La pesadilla continúa en El Yugo de Castilla

La emblemática bodega El Yugo de Castilla y su responsable, Cristóbal Berzosa, sigue envuelta en una auténtica pesadilla. El paso del programa de Alberto Chicote no ha supuesto un impulso, ni mucho menos. Es más, como dice Cristóbal, "abro cuando me da la gana", dice mientras planea un nuevo proyecto para El Yugo.

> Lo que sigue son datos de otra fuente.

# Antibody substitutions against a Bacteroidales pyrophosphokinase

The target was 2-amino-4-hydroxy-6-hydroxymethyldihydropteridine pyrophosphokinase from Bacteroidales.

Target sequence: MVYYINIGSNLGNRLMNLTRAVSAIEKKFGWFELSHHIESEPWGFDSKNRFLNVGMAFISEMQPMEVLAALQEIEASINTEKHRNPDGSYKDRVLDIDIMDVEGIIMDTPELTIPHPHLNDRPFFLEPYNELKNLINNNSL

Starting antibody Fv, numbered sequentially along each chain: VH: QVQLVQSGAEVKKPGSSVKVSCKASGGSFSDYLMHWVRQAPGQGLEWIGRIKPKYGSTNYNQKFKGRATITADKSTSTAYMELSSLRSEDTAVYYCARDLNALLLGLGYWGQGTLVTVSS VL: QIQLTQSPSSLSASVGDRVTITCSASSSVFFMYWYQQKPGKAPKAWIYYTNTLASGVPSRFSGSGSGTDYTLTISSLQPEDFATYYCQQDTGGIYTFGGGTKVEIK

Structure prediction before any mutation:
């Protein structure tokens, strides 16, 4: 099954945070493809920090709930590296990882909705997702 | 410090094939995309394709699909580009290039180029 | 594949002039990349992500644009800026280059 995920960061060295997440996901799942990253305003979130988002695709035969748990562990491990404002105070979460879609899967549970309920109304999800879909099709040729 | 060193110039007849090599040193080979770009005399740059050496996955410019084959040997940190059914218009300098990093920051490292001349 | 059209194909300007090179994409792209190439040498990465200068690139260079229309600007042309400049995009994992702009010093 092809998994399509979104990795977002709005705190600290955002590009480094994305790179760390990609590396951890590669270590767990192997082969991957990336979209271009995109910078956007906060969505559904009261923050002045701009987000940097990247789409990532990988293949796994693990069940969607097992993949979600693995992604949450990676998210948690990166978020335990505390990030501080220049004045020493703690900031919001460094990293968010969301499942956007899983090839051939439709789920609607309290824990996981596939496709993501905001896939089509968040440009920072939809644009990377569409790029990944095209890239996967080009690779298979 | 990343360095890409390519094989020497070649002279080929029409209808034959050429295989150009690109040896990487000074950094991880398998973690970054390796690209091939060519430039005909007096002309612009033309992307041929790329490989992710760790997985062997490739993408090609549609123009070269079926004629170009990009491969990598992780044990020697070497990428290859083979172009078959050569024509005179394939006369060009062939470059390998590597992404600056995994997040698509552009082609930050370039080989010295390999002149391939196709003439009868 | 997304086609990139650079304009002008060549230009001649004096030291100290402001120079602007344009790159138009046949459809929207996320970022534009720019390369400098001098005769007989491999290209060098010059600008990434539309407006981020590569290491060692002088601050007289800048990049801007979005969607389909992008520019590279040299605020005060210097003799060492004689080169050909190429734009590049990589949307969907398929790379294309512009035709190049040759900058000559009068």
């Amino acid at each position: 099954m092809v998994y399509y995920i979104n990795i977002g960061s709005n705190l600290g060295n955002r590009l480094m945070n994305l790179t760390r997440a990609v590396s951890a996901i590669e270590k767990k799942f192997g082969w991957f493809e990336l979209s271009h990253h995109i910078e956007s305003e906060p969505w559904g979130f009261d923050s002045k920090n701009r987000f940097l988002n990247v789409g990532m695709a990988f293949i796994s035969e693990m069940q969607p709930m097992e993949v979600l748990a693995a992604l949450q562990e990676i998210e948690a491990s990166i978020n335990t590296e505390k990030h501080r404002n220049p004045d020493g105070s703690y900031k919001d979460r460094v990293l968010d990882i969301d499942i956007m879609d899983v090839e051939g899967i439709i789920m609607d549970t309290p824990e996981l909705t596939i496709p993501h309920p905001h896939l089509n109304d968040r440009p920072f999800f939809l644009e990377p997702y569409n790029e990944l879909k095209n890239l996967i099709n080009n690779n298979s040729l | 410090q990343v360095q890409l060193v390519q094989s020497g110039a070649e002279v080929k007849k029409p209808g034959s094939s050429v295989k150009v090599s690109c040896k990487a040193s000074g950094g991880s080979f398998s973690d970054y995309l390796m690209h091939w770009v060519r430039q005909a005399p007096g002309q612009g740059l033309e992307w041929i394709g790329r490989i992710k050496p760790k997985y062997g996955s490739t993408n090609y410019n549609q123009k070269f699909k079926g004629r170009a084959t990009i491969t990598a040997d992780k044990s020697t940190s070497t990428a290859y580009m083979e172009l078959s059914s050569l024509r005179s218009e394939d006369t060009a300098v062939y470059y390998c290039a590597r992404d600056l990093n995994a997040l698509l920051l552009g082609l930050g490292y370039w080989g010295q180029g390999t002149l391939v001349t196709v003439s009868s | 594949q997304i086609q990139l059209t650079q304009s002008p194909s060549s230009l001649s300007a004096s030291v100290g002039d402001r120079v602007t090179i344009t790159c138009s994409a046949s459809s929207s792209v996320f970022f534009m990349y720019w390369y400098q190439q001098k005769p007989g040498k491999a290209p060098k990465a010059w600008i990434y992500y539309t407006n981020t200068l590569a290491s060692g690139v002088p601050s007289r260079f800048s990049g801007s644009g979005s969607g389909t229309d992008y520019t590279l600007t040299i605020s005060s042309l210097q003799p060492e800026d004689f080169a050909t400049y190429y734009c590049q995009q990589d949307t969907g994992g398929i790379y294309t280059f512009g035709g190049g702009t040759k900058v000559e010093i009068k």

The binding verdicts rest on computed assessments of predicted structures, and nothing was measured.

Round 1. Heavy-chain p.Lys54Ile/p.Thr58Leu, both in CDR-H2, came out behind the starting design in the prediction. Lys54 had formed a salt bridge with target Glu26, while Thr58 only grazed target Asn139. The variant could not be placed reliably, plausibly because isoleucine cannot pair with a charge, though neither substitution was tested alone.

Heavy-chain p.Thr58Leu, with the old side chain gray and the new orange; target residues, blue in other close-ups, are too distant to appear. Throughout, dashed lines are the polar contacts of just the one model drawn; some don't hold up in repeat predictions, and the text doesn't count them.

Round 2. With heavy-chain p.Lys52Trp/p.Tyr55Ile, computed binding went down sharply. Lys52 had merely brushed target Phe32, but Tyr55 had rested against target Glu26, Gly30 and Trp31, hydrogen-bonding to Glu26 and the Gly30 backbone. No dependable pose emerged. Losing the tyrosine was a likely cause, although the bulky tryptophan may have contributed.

Pesadilla en la cocina se plantó en Boecillo para seguir con su show y Alberto Chicote acertó con el personaje. Cristóbal Berzosa es El Yugo y El Yugo ya no es lo que era. Como tampoco Cristóbal quien cuenta entre enfadado y contento sus nuevos proyectos para una bodega emblemática que no ha rentabilizado el paso del afamado programa de La Sexta. Incluso, detrás  de la emisión de Pesadilla en la cocina hay fuentes que apuntan hacia una especie de campaña encubierta para relanzar El Yugo de Castilla y venderlo. Cristóbal no lo niega y con su vocabulario tan especial nos asegura que "lo que quiero hacer es vender la puta bodega".

 

También dice que no tiene ganas de hablar, que le han propuesto firmar un contrato para el programa Sálvame de Telecinco y se lo está pensando, pero unos segundos después expone su nueva idea para El Yugo de Castilla: "Quiero dividirla. Son 2.600 metros y aquí se pueden hacer muchas cosas. He pensado en montar varias cosas como una sala de fiestas, una tienda de antigüedades y varios restaurantes más aquí dentro".

 

Lo cierto es que Pesadilla en la cocina se grabó en el mes de enero aunque no se emitió hasta el pasado 16 de mayo. Entre ambas fechas, y ya con la remodelación del programa hecha, El Yugo estuvo cerrado desde finales de marzo hasta bien entrado el mes de abril por un problema con la suministradora eléctrica, con la luz enganchada a un poste según diferentes testigos. Después llegó su salida en televisión y la repercusión que tuvo, para nada plasmada en nueva afluencia de clientes. "Pudo haber algo de movimiento por la curiosidad inicial, pero nada más porque no hay una continuidad en las aperturas. Este fin de semana sí que ha estado abierto, pero esto no ocurre siempre", comentan desde las bodegas próximas a El Yugo, testigos de la irrupción del imperio y su posterior caída. 

 

El propio Cristóbal Berzosa ratifica su filosofía. "Abro y cierro cuando me da la gana y ya está", apunta para ratificar lo que dijo durante el programa después de la remodelación que efectuó el equipo de Alberto Chicote. "Me lo han dejado fatal, me han jodido la bodega", repite como dijera en la grabación mientras habla de su futuro. "Yo quiero dedicarme a mi botella, mi patente y las cosas que quiera hacer".

 

La pesadilla de El Yugo continúa. Es imposible realizar reservas por teléfono porque ya no funciona, Cristóbal sigue a la búsqueda de socios para ese proyecto ambicioso que propone y detrás de las cámaras hay una búsqueda de show y negocio. "A mí me llamaron para esta segunda temporada del programa porque querían darle otro enfoque. Antes lo hacían más orientado a que estaba sucio o que todo era un desastre, pero se quedaron sin restaurantes interesados. Ahora van más hacia la gestión y yo mismo les dije que le podría interesar a Cristóbal", comenta un vecino de El Yugo, propietario de una bodega, para descubrir que al mencionar el nombre de El Yugo de Castilla el equipo de Chicote enseguida el cocinero preguntó si seguía Berzosa al frente del mismo para enfocar el programa hacia esa relación personal del famoso cocinero con Cristóbal. 

 

¿Operación de marketing para una futura venta de El Yugo? Todo apunta a que sí, pero lo cierto es que el paso de Pesadilla en la cocina tampoco ha servido para relanzar la histórica bodega. Quizá porque su dueño abre "cuando le da la gana" y así es difícil estabilizar una clientela que, aunque todavía siente curiosidad, asume la realidad. La pesadilla continúa.